Wells decided his research should show how a River of Beer runs through America, and set off on a literal and figurative voyage on this river. His narrative is a car trip he took along the Mississippi from Minnesota to Louisiana, eventually logging 2,600 miles, “to find the mythical Perfect Beer Joint, all the while seeing America through the prism of a beer glass.” This was a trip, Wells writes, which “a man on an expense account ought not to be too eager to finish.” The result is a selective and subjective look at beer in the United States today.
Wells takes his readers to The World’s Largest Six-Pack and to a DuBuque, IA, bar once owned by Al Capone. He discusses Elvis and beer. (Did The King drink beer? Apparently this is a controversial question.) Other topics include the role of the Beer Goddess in contemporary beer retailing, the story of Budweiser and the Lager Wars and the birth of the Spontaneous Beer Joint on a New Orleans street corner.

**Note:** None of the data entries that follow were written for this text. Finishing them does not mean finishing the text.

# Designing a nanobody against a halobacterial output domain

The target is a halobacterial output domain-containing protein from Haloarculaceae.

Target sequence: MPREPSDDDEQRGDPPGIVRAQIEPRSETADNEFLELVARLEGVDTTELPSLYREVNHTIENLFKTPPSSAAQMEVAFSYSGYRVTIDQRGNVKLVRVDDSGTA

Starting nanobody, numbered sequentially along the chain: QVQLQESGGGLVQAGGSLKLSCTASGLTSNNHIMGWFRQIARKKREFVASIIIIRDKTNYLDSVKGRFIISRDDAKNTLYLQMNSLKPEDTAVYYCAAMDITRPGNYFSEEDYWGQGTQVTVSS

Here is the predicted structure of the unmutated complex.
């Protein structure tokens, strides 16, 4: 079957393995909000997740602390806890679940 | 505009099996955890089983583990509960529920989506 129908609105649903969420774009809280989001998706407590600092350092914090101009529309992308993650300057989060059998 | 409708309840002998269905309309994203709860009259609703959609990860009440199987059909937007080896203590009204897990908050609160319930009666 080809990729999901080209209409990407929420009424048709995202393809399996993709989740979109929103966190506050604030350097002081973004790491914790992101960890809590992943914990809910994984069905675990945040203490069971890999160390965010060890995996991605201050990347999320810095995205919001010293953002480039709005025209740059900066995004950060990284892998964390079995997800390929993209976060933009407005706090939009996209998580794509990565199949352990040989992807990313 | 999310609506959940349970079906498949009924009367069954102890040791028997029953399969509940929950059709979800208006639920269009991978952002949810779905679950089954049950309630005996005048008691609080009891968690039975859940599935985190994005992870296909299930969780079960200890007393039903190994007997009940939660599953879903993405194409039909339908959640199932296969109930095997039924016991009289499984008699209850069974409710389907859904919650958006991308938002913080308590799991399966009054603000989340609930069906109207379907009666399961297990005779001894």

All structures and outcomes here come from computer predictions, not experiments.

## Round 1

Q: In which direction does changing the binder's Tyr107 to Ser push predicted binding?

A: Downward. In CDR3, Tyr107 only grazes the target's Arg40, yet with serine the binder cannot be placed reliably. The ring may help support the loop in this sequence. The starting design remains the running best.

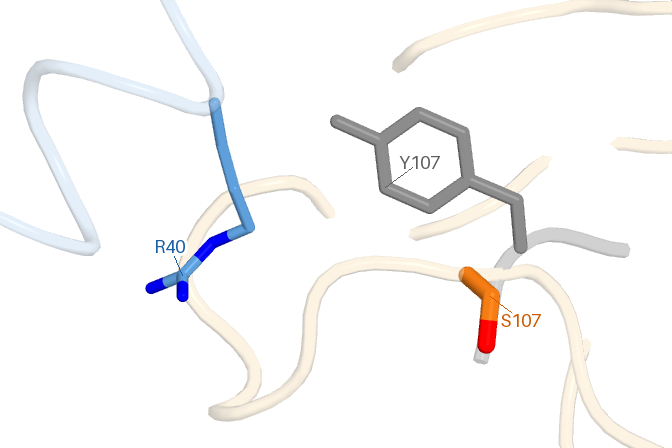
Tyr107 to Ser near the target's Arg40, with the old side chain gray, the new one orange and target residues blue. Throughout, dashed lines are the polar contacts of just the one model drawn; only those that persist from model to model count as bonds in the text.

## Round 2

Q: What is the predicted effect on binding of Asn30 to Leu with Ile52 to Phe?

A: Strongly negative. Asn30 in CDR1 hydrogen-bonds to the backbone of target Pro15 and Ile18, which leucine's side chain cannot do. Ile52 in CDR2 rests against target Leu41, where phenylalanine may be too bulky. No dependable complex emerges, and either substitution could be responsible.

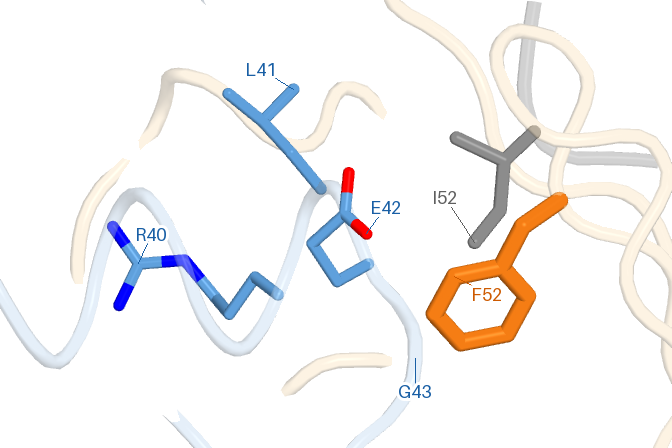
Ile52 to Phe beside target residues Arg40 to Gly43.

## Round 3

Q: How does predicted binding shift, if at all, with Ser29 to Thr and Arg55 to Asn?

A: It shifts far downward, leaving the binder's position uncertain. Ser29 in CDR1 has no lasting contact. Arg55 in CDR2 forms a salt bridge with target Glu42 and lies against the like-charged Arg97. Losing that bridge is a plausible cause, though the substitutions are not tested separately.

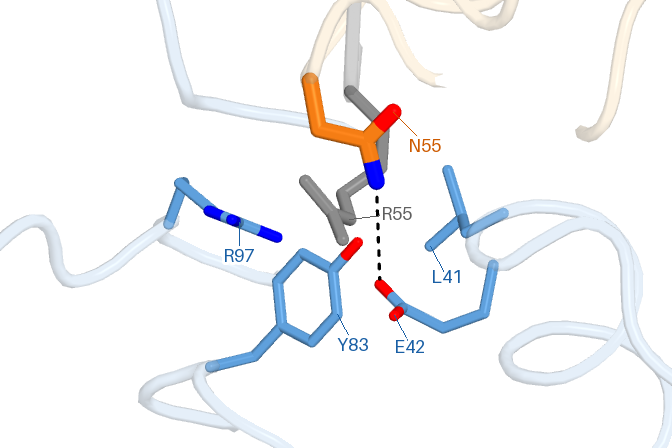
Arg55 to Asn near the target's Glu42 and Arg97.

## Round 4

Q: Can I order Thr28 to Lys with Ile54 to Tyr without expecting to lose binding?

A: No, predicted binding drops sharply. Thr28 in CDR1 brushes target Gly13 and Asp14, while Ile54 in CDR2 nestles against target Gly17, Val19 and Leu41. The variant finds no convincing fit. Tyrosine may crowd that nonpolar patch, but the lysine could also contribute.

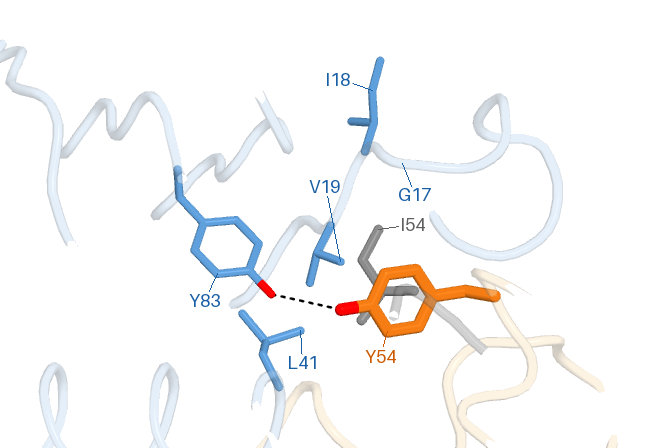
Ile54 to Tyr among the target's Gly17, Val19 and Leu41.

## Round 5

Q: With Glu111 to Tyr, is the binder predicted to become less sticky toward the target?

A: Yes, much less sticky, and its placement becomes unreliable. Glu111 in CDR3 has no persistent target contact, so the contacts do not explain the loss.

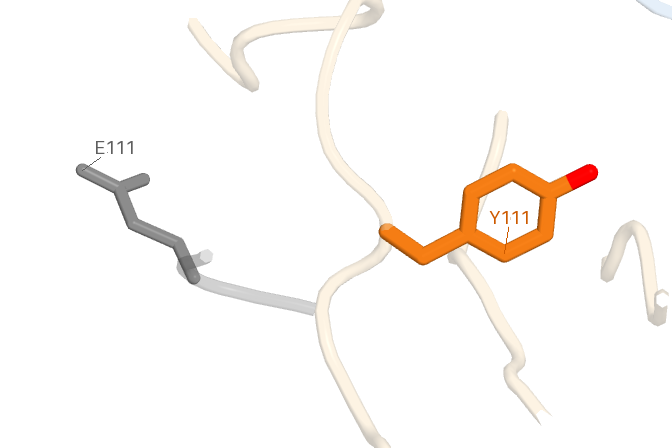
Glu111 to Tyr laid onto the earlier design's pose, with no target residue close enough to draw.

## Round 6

Of course, as in any book about beer in American culture, the history of beer in the U.S. is explored from the Pilgrims at Plymouth Rock to the present. The current Extreme Beer Movement—hugely alcoholic beers from Dogfish Head Brewing and The Boston Beer Co.—is also examined, as are Yeast Rustlers and the question of whether Big Beer hates Little Beer.
In the end, after tasting many beers in many places and talking with many Beer People, Wells decides that Thoreau was correct when he wrote: “The tavern will compare favorably with the church.” Wells also writes: “Or to put it in a modern context: the TV tavern Cheers is alive and well across America, where the beer joint does in fact function as a place of community and comfort; a place where people ordinary and extraordinary gather around Ben Franklin’s benighted elixir, taking solace in friendship, camaraderie, and beer.”